Rapid evaluation and discharge of patients presenting with chest pain is a key goal of emergency care. We evaluated the length of stay before and after the implementation of a high-sensitivity troponin assay and a new protocol for overnight rapid ED discharge of intermediate risk patients at The Prince Charles Hospital. Patients aged >18years referred with low and intermediate-risk chest pain between 2018 and 2019 presenting to the Chest Pain Assessment Unit were examined using a before and after study design. Pre-intervention group were assessed using the Beckman-Coulter second generation AccuTnI assay (June-October 2018).

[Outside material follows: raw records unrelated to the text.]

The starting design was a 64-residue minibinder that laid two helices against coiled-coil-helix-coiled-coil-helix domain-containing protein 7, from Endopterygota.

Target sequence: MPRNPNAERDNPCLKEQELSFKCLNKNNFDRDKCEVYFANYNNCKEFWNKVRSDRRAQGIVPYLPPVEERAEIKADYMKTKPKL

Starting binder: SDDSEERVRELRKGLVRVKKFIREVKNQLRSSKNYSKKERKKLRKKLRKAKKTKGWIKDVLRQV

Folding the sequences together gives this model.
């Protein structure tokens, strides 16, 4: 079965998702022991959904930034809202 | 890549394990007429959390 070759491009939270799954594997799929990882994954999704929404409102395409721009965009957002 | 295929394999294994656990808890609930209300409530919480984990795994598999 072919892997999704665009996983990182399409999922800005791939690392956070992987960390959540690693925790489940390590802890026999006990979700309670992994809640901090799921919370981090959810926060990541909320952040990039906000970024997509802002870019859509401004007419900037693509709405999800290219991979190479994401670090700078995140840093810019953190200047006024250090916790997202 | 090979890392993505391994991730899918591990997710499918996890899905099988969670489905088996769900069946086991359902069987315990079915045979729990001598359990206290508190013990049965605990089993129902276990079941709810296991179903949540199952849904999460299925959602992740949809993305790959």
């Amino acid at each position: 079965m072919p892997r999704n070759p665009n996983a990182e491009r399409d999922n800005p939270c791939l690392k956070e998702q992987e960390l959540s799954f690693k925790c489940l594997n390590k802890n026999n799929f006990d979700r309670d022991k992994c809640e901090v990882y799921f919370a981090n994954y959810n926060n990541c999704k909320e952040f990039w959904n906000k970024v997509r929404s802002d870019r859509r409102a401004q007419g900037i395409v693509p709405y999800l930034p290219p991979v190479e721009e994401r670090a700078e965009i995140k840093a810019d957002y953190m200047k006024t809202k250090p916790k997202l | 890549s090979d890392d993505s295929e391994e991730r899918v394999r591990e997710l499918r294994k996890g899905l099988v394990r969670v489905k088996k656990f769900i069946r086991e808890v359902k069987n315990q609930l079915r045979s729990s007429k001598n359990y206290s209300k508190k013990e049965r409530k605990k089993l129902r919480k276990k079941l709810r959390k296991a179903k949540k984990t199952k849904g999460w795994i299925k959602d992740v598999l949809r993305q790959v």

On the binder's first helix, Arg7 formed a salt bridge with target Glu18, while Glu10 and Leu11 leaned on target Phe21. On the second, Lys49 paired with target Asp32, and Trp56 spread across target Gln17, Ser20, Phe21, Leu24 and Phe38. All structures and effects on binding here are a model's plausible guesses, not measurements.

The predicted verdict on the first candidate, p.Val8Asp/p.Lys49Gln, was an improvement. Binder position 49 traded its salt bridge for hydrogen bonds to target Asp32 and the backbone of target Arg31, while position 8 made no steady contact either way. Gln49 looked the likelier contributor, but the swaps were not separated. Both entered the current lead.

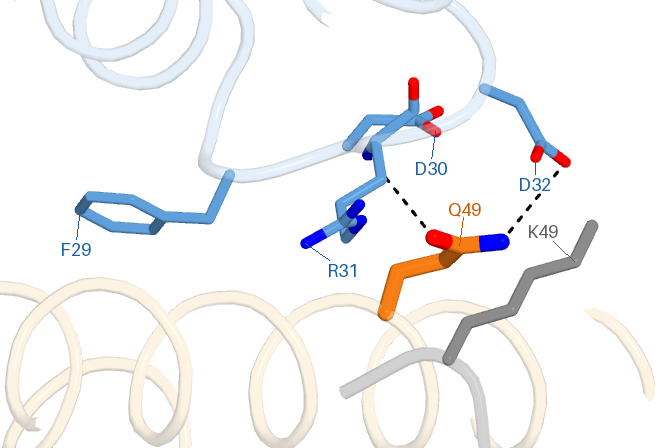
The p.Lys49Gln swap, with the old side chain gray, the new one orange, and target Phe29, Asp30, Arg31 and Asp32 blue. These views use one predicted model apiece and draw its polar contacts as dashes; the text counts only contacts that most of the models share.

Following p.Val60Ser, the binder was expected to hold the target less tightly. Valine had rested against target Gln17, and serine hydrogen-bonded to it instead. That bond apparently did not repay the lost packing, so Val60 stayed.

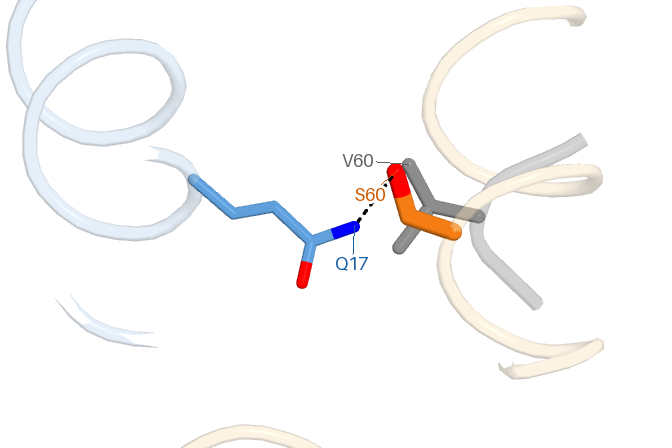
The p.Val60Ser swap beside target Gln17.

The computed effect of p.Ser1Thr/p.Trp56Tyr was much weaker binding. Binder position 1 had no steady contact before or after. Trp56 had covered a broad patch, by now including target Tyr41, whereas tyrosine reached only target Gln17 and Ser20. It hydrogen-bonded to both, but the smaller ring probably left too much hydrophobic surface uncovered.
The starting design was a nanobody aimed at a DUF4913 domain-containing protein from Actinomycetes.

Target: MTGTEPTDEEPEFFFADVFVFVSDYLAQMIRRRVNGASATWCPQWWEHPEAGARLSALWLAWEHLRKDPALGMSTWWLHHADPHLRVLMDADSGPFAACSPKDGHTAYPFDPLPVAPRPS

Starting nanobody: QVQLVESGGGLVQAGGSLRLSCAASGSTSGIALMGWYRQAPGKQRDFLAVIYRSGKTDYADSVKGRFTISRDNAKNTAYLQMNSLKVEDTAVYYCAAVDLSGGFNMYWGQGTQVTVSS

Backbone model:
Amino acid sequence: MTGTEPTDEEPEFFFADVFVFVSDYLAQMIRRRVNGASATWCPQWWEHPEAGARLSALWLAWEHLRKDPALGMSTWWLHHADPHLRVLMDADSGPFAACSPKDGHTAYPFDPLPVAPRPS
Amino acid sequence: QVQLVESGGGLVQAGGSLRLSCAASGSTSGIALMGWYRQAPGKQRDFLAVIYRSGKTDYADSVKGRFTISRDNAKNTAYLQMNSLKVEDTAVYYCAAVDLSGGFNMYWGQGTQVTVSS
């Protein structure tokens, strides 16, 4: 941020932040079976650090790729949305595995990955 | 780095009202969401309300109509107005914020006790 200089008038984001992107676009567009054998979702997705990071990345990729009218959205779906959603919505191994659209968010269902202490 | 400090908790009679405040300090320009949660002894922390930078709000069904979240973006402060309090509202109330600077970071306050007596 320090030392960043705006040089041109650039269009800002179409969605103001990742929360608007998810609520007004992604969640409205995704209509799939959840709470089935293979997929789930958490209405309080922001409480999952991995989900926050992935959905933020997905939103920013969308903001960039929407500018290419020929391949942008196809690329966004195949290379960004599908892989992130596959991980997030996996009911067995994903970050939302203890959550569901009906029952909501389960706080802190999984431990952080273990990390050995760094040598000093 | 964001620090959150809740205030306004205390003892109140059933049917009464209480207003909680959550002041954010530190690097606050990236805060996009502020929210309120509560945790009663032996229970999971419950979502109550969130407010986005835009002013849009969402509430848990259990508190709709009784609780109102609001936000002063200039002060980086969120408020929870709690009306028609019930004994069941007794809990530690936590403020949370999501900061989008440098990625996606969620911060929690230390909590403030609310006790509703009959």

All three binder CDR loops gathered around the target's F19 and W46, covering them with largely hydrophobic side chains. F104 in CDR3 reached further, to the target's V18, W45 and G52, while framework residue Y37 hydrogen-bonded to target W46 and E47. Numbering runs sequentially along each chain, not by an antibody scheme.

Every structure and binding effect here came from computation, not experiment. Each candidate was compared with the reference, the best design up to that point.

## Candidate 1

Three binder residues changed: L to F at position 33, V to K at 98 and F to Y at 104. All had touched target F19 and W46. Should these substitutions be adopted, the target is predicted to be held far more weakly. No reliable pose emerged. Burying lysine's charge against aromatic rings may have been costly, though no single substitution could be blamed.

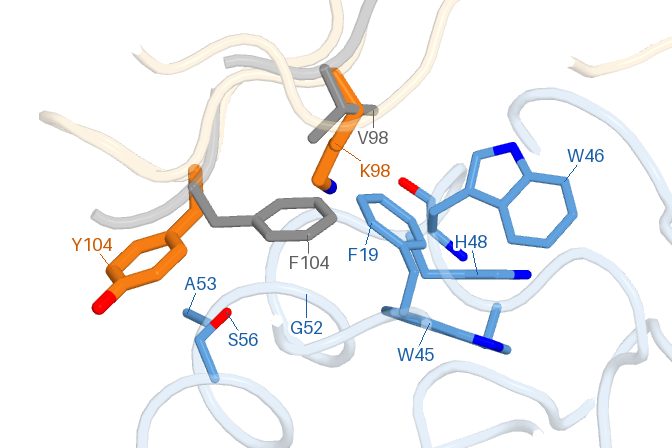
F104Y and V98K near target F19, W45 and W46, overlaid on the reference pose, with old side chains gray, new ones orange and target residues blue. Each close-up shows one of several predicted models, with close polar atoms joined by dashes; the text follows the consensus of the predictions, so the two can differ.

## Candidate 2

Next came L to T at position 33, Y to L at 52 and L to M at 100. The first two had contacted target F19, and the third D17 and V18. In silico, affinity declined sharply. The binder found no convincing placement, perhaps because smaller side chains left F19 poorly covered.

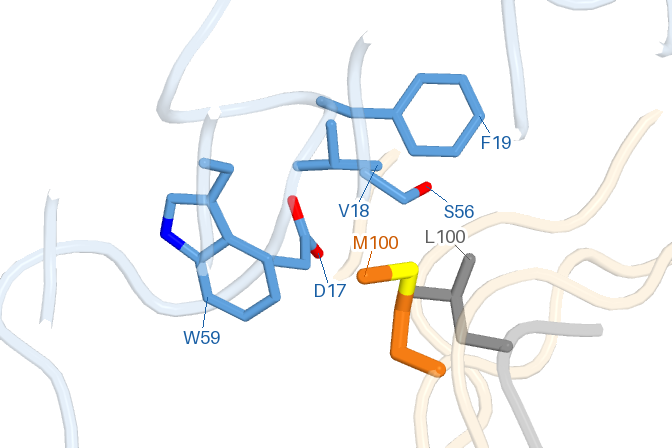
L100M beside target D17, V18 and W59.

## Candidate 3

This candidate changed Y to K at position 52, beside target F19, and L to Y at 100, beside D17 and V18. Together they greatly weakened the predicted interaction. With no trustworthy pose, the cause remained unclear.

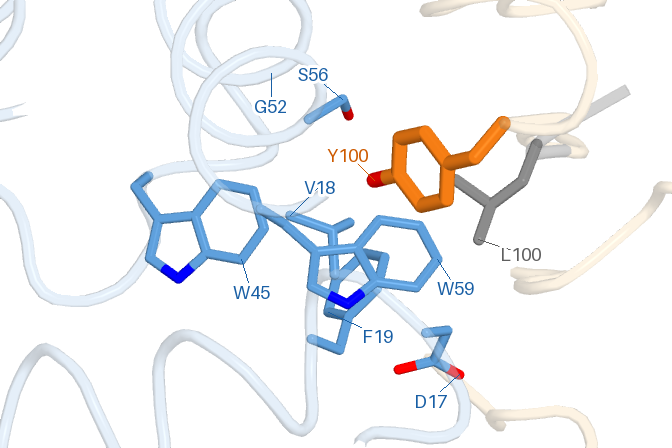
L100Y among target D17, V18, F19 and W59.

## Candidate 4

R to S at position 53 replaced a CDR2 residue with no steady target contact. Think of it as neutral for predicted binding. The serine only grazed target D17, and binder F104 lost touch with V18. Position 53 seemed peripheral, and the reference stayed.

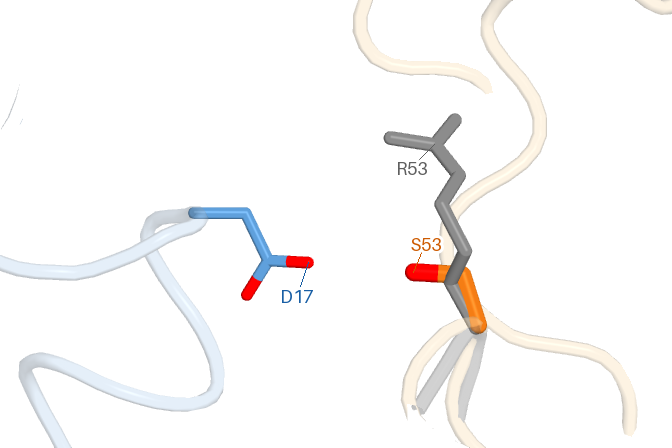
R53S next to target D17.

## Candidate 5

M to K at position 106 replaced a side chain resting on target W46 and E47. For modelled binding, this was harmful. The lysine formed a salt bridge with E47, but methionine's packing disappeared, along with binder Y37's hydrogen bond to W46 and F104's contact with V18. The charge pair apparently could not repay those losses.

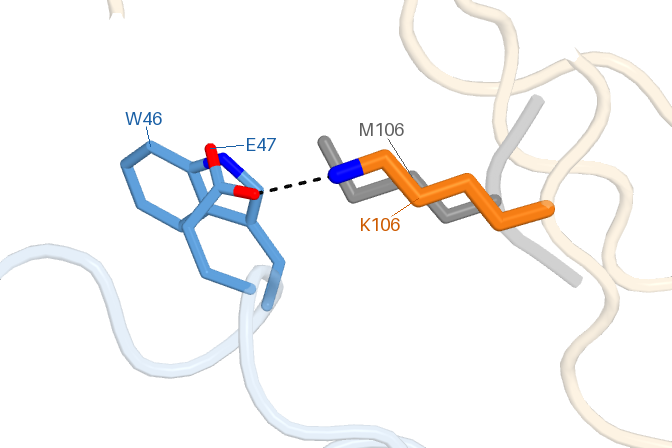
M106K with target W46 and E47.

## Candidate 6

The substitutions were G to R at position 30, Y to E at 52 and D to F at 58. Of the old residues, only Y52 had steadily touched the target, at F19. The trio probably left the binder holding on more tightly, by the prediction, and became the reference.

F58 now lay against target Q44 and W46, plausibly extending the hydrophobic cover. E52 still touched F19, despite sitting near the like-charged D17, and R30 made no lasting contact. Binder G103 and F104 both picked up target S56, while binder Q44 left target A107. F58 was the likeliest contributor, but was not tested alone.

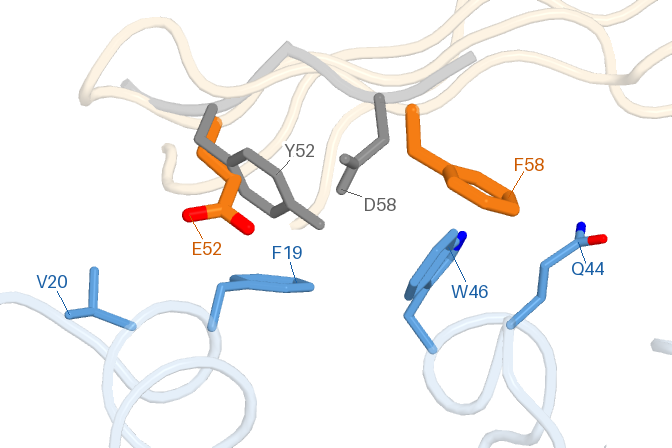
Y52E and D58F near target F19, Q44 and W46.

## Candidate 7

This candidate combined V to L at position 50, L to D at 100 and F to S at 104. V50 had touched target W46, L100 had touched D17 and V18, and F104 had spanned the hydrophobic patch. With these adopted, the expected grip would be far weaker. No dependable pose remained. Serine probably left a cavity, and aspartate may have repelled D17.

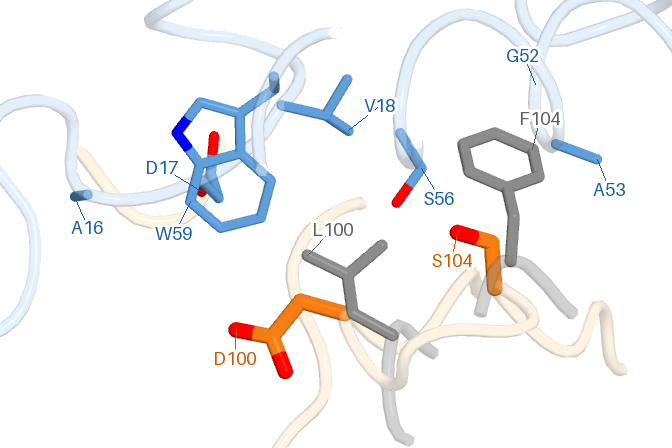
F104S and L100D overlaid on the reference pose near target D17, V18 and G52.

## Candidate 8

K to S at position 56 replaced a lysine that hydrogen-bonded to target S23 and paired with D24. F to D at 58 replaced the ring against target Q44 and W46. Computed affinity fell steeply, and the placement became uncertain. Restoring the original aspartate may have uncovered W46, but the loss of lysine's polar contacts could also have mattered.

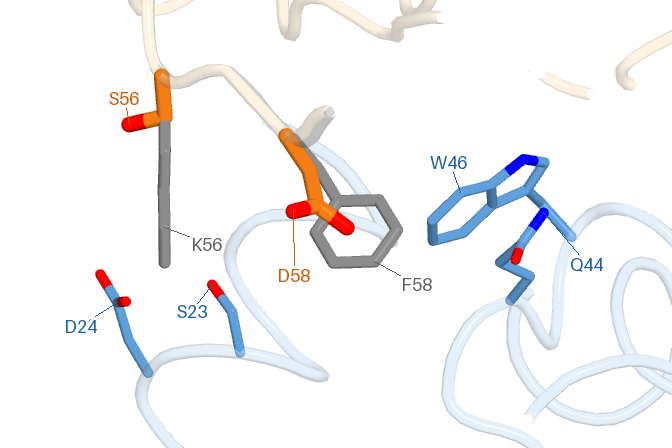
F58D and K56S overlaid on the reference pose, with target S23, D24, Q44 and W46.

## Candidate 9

Post-intervention (September-November 2019), patients were assessed using the High-Sensitive STAT Troponin-I assay (Abbott Laboratories). Post-intervention, intermediate risk patients presenting to ED overnight were also discharged from ED with outpatient functional testing if they had 2 negative serial troponins (3hours apart) and normal serial ECGs, routine blood tests and a chest x-ray. The primary outcome was the ED length of stay. The study consisted of 634 patients (mean age 59.7y±5.1y, 51% females, 35% low-risk and 65% intermediate-risk chest pain). The pre-intervention group (n=308 patients, mean age 61.3y±13.6, 48% female, 33% low and 67% intermediate risk) were comparable with the post-intervention group (n=326 patients, mean age 58.7y±12, 53% female, 36% low and 64% intermediate risk). The ED length of stay was significantly shorter post-intervention (mean LOS 8.6 v 5.2 hrs, p<0.001). Implementing a high-sensitivity troponin assay and protocol driven discharge of chest pain patients overnight is associated with a significantly lower ED length of stay.